START Record excerpts
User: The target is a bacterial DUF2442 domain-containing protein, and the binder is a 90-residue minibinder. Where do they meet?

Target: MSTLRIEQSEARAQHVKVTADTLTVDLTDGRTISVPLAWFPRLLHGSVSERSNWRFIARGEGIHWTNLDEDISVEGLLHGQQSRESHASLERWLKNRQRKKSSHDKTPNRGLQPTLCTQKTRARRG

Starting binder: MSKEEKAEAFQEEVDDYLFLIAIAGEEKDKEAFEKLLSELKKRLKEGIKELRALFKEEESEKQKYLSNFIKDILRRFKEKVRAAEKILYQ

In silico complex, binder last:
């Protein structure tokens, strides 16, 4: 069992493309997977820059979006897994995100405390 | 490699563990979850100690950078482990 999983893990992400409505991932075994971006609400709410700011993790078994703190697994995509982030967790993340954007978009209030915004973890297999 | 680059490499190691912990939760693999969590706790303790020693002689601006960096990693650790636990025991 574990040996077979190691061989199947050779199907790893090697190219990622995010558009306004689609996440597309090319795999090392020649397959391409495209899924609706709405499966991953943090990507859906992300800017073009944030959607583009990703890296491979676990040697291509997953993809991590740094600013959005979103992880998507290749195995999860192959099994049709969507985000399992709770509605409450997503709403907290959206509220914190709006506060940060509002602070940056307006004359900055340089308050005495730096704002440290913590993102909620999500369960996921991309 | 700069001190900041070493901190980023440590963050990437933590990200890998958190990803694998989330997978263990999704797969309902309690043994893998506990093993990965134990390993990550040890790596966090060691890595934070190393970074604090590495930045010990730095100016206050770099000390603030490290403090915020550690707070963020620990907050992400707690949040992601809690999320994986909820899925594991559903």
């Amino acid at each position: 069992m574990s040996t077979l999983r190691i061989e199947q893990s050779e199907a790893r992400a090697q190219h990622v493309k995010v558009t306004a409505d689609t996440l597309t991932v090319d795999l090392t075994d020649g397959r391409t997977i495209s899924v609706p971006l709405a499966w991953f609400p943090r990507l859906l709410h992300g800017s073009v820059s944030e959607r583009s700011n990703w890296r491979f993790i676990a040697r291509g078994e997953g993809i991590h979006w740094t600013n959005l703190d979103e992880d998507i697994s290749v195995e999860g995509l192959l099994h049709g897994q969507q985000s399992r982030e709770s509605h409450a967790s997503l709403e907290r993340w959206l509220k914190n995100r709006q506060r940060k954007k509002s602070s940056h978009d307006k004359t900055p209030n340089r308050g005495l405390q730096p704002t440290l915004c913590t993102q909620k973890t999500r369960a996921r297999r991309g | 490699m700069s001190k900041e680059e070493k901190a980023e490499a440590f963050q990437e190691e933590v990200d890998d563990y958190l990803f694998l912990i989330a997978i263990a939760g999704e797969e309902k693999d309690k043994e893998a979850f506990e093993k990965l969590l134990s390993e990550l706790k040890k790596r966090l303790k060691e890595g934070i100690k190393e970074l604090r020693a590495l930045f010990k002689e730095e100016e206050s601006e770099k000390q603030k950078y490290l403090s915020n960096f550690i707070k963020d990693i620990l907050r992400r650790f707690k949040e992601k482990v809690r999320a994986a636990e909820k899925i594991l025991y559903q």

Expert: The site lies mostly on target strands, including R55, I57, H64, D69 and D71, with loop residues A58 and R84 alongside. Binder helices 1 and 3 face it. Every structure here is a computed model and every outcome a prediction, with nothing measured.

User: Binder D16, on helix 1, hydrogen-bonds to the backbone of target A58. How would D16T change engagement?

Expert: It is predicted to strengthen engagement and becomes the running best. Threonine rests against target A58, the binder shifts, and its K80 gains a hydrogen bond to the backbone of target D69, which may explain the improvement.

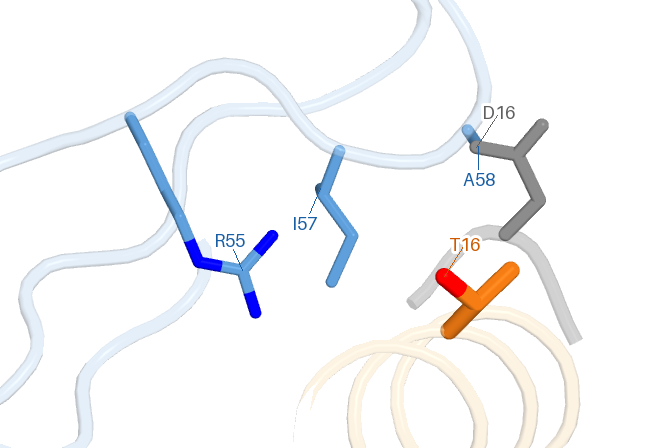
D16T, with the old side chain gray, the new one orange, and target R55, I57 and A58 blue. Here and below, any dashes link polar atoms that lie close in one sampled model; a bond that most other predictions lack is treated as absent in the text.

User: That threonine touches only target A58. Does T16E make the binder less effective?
END Record excerpts
▸ Try it
Only an exact copy of the records, free of images, belongs in the answer.

▸ Reply
User: The target is a bacterial DUF2442 domain-containing protein, and the binder is a 90-residue minibinder. Where do they meet?

Target: MSTLRIEQSEARAQHVKVTADTLTVDLTDGRTISVPLAWFPRLLHGSVSERSNWRFIARGEGIHWTNLDEDISVEGLLHGQQSRESHASLERWLKNRQRKKSSHDKTPNRGLQPTLCTQKTRARRG

Starting binder: MSKEEKAEAFQEEVDDYLFLIAIAGEEKDKEAFEKLLSELKKRLKEGIKELRALFKEEESEKQKYLSNFIKDILRRFKEKVRAAEKILYQ

In silico complex, binder last:
């Protein structure tokens, strides 16, 4: 069992493309997977820059979006897994995100405390 | 490699563990979850100690950078482990 999983893990992400409505991932075994971006609400709410700011993790078994703190697994995509982030967790993340954007978009209030915004973890297999 | 680059490499190691912990939760693999969590706790303790020693002689601006960096990693650790636990025991 574990040996077979190691061989199947050779199907790893090697190219990622995010558009306004689609996440597309090319795999090392020649397959391409495209899924609706709405499966991953943090990507859906992300800017073009944030959607583009990703890296491979676990040697291509997953993809991590740094600013959005979103992880998507290749195995999860192959099994049709969507985000399992709770509605409450997503709403907290959206509220914190709006506060940060509002602070940056307006004359900055340089308050005495730096704002440290913590993102909620999500369960996921991309 | 700069001190900041070493901190980023440590963050990437933590990200890998958190990803694998989330997978263990999704797969309902309690043994893998506990093993990965134990390993990550040890790596966090060691890595934070190393970074604090590495930045010990730095100016206050770099000390603030490290403090915020550690707070963020620990907050992400707690949040992601809690999320994986909820899925594991559903």
């Amino acid at each position: 069992m574990s040996t077979l999983r190691i061989e199947q893990s050779e199907a790893r992400a090697q190219h990622v493309k995010v558009t306004a409505d689609t996440l597309t991932v090319d795999l090392t075994d020649g397959r391409t997977i495209s899924v609706p971006l709405a499966w991953f609400p943090r990507l859906l709410h992300g800017s073009v820059s944030e959607r583009s700011n990703w890296r491979f993790i676990a040697r291509g078994e997953g993809i991590h979006w740094t600013n959005l703190d979103e992880d998507i697994s290749v195995e999860g995509l192959l099994h049709g897994q969507q985000s399992r982030e709770s509605h409450a967790s997503l709403e907290r993340w959206l509220k914190n995100r709006q506060r940060k954007k509002s602070s940056h978009d307006k004359t900055p209030n340089r308050g005495l405390q730096p704002t440290l915004c913590t993102q909620k973890t999500r369960a996921r297999r991309g | 490699m700069s001190k900041e680059e070493k901190a980023e490499a440590f963050q990437e190691e933590v990200d890998d563990y958190l990803f694998l912990i989330a997978i263990a939760g999704e797969e309902k693999d309690k043994e893998a979850f506990e093993k990965l969590l134990s390993e990550l706790k040890k790596r966090l303790k060691e890595g934070i100690k190393e970074l604090r020693a590495l930045f010990k002689e730095e100016e206050s601006e770099k000390q603030k950078y490290l403090s915020n960096f550690i707070k963020d990693i620990l907050r992400r650790f707690k949040e992601k482990v809690r999320a994986a636990e909820k899925i594991l025991y559903q």

Expert: The site lies mostly on target strands, including R55, I57, H64, D69 and D71, with loop residues A58 and R84 alongside. Binder helices 1 and 3 face it. Every structure here is a computed model and every outcome a prediction, with nothing measured.

User: Binder D16, on helix 1, hydrogen-bonds to the backbone of target A58. How would D16T change engagement?

Expert: It is predicted to strengthen engagement and becomes the running best. Threonine rests against target A58, the binder shifts, and its K80 gains a hydrogen bond to the backbone of target D69, which may explain the improvement.

D16T, with the old side chain gray, the new one orange, and target R55, I57 and A58 blue. Here and below, any dashes link polar atoms that lie close in one sampled model; a bond that most other predictions lack is treated as absent in the text.

User: That threonine touches only target A58. Does T16E make the binder less effective?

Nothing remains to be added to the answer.